Data records
= Beginning of Section =

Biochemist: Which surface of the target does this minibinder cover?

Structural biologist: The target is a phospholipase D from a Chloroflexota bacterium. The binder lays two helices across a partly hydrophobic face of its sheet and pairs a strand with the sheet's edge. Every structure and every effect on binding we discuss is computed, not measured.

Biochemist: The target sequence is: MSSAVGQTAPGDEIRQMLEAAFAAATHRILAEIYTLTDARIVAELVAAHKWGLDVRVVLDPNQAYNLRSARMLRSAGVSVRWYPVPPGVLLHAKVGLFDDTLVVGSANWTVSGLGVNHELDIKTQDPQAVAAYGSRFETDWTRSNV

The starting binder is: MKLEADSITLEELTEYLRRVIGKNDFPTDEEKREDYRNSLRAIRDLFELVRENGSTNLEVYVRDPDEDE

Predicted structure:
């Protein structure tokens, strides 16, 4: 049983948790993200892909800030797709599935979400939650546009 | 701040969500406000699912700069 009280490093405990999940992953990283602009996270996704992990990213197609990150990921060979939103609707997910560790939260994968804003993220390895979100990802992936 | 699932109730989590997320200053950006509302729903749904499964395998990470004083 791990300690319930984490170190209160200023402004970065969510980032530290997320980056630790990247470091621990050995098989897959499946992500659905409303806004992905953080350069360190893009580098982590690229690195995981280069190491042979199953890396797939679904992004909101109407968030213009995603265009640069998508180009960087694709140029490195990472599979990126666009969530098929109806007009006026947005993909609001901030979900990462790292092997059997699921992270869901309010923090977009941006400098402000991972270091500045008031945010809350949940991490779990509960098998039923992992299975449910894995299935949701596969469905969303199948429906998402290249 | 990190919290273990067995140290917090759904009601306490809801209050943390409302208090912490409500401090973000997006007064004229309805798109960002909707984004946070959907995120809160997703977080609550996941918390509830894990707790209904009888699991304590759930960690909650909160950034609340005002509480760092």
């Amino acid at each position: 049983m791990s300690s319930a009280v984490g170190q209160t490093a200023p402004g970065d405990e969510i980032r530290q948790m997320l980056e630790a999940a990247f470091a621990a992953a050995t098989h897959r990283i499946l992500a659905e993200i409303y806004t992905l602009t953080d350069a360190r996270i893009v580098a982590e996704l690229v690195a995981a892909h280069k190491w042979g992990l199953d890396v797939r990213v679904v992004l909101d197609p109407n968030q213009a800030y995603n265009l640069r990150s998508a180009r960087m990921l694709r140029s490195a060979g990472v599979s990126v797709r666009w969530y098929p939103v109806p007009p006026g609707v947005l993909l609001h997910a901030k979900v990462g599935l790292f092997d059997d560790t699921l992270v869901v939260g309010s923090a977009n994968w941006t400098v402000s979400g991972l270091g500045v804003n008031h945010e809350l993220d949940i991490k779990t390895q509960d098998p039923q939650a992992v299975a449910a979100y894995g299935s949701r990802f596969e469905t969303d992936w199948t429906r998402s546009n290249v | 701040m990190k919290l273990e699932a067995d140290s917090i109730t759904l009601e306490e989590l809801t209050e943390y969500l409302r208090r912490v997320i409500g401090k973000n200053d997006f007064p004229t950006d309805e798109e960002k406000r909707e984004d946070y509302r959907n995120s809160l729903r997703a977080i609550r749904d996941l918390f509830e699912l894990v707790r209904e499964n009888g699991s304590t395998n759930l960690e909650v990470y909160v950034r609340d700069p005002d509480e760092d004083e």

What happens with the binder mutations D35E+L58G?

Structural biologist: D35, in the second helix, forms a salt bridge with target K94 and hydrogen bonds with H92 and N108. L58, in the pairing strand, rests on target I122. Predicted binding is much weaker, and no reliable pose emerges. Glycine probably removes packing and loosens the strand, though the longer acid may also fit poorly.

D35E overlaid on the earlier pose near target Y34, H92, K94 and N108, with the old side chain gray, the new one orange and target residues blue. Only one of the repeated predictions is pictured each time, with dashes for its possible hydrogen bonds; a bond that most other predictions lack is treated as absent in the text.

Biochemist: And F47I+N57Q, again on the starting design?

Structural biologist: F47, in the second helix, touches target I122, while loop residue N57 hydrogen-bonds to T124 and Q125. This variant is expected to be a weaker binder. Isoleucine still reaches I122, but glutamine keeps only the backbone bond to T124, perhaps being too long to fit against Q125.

= End of Section =
= Beginning of Section =

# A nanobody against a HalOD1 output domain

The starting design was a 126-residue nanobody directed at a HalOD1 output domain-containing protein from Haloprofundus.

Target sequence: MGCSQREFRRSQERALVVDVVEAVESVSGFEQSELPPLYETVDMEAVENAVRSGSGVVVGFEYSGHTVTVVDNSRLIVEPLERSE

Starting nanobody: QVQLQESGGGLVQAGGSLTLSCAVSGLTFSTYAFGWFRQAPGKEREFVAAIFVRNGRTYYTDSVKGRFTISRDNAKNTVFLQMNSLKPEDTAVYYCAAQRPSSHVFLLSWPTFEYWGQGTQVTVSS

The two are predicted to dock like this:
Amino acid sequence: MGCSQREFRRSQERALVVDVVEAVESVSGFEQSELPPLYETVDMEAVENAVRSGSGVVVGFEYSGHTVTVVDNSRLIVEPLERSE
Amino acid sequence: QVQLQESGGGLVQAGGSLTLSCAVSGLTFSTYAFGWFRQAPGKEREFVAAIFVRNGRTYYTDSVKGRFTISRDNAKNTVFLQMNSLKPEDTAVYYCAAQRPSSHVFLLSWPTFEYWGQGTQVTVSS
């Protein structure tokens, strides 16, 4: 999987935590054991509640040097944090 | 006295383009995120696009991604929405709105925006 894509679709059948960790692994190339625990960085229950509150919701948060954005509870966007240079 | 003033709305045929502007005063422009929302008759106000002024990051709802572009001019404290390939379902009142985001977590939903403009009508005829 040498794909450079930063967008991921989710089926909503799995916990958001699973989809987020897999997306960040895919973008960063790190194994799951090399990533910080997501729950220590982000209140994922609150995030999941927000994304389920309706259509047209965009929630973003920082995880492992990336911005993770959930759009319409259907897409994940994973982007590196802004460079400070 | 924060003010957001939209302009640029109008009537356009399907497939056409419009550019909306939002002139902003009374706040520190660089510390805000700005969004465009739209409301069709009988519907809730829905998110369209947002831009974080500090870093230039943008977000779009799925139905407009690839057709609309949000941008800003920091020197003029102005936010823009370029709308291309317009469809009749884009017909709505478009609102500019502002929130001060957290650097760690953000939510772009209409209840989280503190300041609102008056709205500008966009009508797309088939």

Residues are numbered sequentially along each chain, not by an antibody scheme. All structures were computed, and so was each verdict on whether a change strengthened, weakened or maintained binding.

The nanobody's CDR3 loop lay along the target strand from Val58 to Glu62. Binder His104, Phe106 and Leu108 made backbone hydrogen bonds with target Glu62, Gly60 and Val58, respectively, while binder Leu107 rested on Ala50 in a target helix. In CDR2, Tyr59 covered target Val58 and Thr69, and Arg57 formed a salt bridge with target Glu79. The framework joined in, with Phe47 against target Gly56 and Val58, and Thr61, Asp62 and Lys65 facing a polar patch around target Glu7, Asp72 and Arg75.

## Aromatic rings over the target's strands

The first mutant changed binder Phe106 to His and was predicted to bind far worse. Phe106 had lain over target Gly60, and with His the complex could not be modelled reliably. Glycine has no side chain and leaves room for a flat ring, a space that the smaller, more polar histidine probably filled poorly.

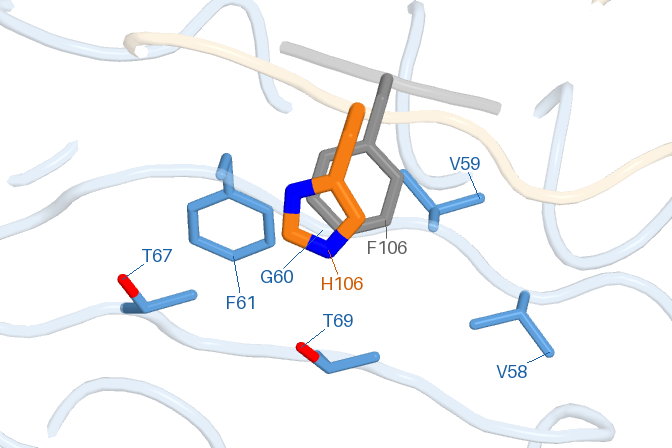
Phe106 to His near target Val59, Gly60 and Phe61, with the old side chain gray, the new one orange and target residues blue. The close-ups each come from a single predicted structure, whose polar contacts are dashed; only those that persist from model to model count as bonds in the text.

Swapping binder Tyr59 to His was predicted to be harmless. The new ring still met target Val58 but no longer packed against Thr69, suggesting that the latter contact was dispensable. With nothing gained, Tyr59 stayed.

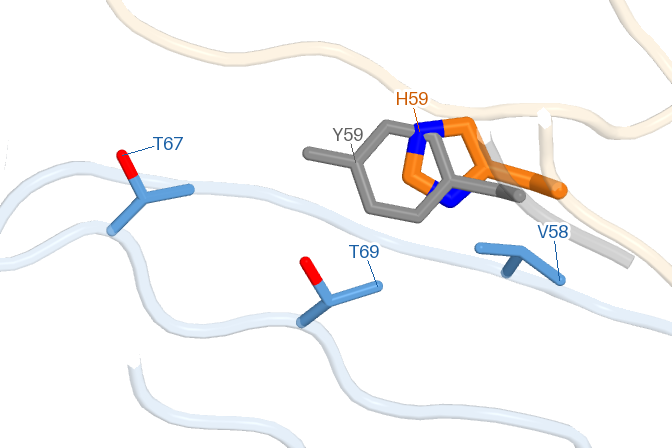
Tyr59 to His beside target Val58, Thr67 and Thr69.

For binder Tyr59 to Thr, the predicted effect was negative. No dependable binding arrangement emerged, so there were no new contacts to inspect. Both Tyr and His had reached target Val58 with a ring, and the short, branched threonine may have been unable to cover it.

= End of Section =
= Beginning of Section =

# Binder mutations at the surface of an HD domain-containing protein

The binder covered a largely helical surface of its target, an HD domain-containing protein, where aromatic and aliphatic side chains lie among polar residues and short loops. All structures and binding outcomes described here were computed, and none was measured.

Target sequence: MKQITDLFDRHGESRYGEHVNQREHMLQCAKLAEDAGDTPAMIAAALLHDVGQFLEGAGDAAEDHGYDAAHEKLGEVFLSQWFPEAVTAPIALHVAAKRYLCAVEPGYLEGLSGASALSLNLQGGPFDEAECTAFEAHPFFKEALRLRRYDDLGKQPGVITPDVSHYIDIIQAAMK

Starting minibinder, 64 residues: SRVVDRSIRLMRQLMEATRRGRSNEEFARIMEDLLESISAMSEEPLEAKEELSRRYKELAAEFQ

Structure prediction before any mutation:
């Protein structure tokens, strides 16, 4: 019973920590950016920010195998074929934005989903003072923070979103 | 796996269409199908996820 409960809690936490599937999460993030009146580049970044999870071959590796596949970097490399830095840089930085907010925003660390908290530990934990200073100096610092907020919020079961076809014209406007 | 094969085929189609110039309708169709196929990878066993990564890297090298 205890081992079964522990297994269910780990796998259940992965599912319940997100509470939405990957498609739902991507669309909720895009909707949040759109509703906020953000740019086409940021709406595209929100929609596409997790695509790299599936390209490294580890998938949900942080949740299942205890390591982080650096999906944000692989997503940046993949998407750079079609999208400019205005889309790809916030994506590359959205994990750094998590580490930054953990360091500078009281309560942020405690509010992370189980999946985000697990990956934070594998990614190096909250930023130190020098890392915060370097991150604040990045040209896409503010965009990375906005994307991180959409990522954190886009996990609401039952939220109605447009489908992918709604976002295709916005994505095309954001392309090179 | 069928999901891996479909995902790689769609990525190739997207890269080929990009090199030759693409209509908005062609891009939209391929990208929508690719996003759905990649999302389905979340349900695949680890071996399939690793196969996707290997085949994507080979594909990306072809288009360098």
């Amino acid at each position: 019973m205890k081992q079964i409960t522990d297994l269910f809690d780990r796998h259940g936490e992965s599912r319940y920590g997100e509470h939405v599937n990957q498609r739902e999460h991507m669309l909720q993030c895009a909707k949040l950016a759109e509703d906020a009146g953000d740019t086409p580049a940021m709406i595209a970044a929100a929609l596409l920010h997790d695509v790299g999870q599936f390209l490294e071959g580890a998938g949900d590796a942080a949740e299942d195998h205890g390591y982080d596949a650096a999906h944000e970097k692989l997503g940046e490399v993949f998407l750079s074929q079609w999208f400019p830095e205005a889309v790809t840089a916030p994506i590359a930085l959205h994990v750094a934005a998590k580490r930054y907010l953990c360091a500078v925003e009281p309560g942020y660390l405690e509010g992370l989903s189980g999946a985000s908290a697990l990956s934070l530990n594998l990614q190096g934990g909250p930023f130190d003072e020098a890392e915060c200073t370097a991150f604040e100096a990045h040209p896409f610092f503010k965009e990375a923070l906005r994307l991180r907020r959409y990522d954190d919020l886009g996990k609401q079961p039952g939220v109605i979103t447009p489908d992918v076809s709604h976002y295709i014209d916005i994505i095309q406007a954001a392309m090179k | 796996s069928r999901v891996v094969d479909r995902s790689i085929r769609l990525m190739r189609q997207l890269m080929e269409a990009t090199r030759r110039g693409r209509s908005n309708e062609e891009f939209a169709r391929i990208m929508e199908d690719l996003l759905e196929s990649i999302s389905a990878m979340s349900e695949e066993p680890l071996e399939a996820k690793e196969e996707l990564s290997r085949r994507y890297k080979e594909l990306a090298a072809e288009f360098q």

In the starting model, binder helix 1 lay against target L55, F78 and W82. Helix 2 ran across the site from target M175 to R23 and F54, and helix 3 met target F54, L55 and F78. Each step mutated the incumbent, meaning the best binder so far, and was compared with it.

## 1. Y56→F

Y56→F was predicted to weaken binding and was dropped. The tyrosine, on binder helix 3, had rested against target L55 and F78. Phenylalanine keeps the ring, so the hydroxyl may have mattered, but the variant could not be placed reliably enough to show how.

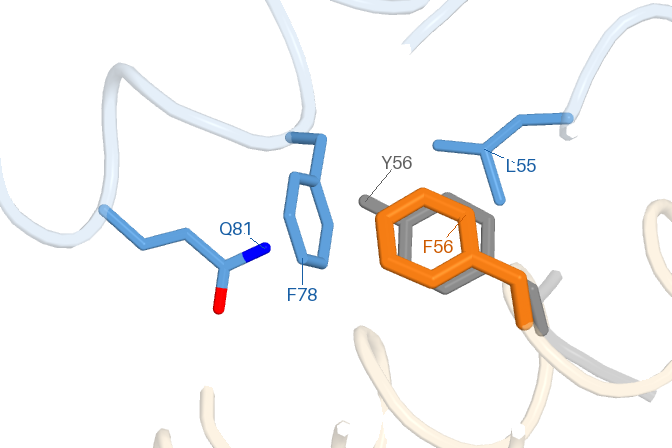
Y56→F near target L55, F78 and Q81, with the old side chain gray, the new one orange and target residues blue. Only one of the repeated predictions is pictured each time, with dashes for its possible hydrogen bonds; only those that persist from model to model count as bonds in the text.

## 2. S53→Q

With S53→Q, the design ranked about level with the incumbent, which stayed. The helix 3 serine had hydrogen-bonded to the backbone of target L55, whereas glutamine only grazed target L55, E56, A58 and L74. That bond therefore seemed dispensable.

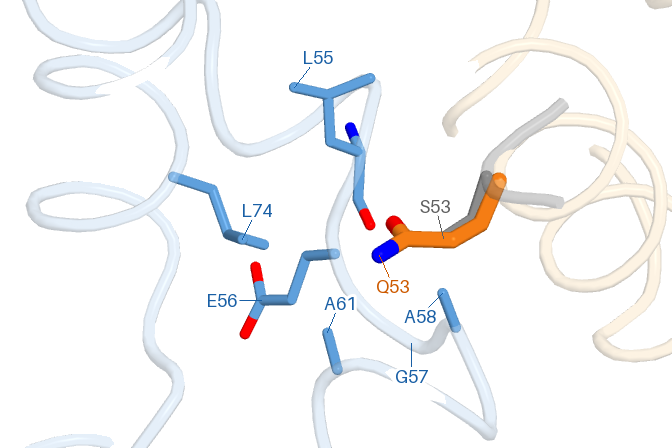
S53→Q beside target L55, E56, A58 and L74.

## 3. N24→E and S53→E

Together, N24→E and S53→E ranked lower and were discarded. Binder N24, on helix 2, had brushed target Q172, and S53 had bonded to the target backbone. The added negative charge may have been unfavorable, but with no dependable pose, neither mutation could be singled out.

= End of Section =

▶ _EXERCISE_
The expected answer is an exact copy of the lines above, beginning at the line with "Biochemist: And F47I+N57Q, again" and ending at the line with "Structural biologist: F47, in", with both ends in.

▶ _TASK RESULT_
Biochemist: And F47I+N57Q, again on the starting design?

Structural biologist: F47, in the second helix, touches target I122, while loop residue N57 hydrogen-bonds to T124 and Q125. This variant is expected to be a weaker binder. Isoleucine still reaches I122, but glutamine keeps only the backbone bond to T124, perhaps being too long to fit against Q125.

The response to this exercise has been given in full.